Segment Open

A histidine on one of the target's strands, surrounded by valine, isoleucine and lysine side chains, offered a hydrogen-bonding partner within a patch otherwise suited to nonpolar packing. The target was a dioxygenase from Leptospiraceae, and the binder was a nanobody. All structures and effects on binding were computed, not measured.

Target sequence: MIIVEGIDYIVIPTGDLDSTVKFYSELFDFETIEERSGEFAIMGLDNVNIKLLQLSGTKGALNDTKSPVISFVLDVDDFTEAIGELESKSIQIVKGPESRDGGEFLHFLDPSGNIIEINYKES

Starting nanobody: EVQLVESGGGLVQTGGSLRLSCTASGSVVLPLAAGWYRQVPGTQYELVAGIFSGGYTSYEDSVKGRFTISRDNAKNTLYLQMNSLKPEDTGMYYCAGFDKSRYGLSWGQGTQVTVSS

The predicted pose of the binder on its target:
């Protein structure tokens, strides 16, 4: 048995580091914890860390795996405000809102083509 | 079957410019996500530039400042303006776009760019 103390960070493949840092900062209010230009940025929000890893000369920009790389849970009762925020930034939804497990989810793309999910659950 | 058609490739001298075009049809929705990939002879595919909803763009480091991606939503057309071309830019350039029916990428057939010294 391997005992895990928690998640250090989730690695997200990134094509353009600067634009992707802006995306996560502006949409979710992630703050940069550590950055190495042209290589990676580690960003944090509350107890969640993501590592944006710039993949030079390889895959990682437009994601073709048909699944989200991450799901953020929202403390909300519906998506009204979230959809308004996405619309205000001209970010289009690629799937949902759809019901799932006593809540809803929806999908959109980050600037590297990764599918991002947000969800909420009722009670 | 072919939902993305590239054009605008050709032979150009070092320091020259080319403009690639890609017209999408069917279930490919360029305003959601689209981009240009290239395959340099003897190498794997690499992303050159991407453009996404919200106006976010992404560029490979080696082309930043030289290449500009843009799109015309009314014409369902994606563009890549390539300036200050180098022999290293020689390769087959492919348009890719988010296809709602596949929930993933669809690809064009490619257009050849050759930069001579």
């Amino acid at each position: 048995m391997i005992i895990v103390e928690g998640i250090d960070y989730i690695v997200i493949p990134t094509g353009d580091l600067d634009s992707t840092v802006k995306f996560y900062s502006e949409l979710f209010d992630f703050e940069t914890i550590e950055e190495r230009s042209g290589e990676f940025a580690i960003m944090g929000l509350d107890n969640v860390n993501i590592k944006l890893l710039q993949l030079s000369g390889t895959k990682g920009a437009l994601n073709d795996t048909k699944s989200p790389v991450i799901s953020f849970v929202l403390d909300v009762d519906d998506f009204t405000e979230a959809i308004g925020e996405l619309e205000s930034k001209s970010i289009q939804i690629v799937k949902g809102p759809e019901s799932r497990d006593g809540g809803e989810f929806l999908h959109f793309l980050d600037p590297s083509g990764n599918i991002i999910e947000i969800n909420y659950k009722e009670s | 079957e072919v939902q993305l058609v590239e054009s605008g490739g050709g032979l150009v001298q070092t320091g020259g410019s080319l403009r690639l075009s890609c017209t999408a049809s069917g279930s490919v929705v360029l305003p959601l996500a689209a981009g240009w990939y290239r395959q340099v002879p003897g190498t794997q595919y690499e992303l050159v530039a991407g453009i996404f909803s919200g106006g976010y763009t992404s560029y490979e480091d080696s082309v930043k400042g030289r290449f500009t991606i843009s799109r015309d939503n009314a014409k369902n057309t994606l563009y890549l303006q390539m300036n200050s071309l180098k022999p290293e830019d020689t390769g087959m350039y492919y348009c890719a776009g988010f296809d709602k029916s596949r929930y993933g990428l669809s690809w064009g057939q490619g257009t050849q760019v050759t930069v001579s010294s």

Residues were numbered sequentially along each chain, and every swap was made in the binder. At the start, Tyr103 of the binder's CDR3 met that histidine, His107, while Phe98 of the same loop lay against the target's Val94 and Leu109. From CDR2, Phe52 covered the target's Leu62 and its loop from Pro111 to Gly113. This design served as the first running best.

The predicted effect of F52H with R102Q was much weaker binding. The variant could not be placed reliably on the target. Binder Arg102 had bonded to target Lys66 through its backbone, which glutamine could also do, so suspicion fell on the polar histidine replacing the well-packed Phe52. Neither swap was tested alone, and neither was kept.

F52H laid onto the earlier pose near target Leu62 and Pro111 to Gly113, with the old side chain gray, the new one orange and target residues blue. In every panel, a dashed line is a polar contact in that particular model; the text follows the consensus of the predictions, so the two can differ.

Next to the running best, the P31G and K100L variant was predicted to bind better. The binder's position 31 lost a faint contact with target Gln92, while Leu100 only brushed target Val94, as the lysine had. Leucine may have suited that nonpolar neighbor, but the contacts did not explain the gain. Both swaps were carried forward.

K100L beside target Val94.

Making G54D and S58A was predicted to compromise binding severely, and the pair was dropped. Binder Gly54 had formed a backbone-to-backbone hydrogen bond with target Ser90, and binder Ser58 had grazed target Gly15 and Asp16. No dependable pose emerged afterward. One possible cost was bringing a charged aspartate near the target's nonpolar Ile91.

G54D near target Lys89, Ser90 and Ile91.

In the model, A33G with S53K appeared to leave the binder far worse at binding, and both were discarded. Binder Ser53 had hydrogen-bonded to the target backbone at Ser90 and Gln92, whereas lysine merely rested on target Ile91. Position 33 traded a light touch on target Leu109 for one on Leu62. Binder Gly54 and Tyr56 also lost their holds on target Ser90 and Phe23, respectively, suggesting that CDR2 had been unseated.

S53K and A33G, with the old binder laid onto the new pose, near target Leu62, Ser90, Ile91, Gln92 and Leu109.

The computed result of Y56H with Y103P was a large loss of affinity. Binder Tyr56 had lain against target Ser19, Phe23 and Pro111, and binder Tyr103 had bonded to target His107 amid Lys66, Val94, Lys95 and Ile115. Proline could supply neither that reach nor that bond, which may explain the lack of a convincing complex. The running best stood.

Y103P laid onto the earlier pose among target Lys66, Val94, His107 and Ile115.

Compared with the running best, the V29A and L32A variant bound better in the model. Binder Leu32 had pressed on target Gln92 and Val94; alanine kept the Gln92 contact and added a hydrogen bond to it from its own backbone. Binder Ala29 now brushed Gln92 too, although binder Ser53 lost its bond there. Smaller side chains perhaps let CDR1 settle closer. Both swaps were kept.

Segment Closed

◆ AIM OF THE TASK
Give back exactly the lines above starting at the line where "K100L beside target Val94." appears and ending at the line where "Y103P laid onto" appears, both included, with no other lines.

◆ WORKED SOLUTION
K100L beside target Val94.

Making G54D and S58A was predicted to compromise binding severely, and the pair was dropped. Binder Gly54 had formed a backbone-to-backbone hydrogen bond with target Ser90, and binder Ser58 had grazed target Gly15 and Asp16. No dependable pose emerged afterward. One possible cost was bringing a charged aspartate near the target's nonpolar Ile91.

G54D near target Lys89, Ser90 and Ile91.

In the model, A33G with S53K appeared to leave the binder far worse at binding, and both were discarded. Binder Ser53 had hydrogen-bonded to the target backbone at Ser90 and Gln92, whereas lysine merely rested on target Ile91. Position 33 traded a light touch on target Leu109 for one on Leu62. Binder Gly54 and Tyr56 also lost their holds on target Ser90 and Phe23, respectively, suggesting that CDR2 had been unseated.

S53K and A33G, with the old binder laid onto the new pose, near target Leu62, Ser90, Ile91, Gln92 and Leu109.

The computed result of Y56H with Y103P was a large loss of affinity. Binder Tyr56 had lain against target Ser19, Phe23 and Pro111, and binder Tyr103 had bonded to target His107 amid Lys66, Val94, Lys95 and Ile115. Proline could supply neither that reach nor that bond, which may explain the lack of a convincing complex. The running best stood.

Y103P laid onto the earlier pose among target Lys66, Val94, His107 and Ile115.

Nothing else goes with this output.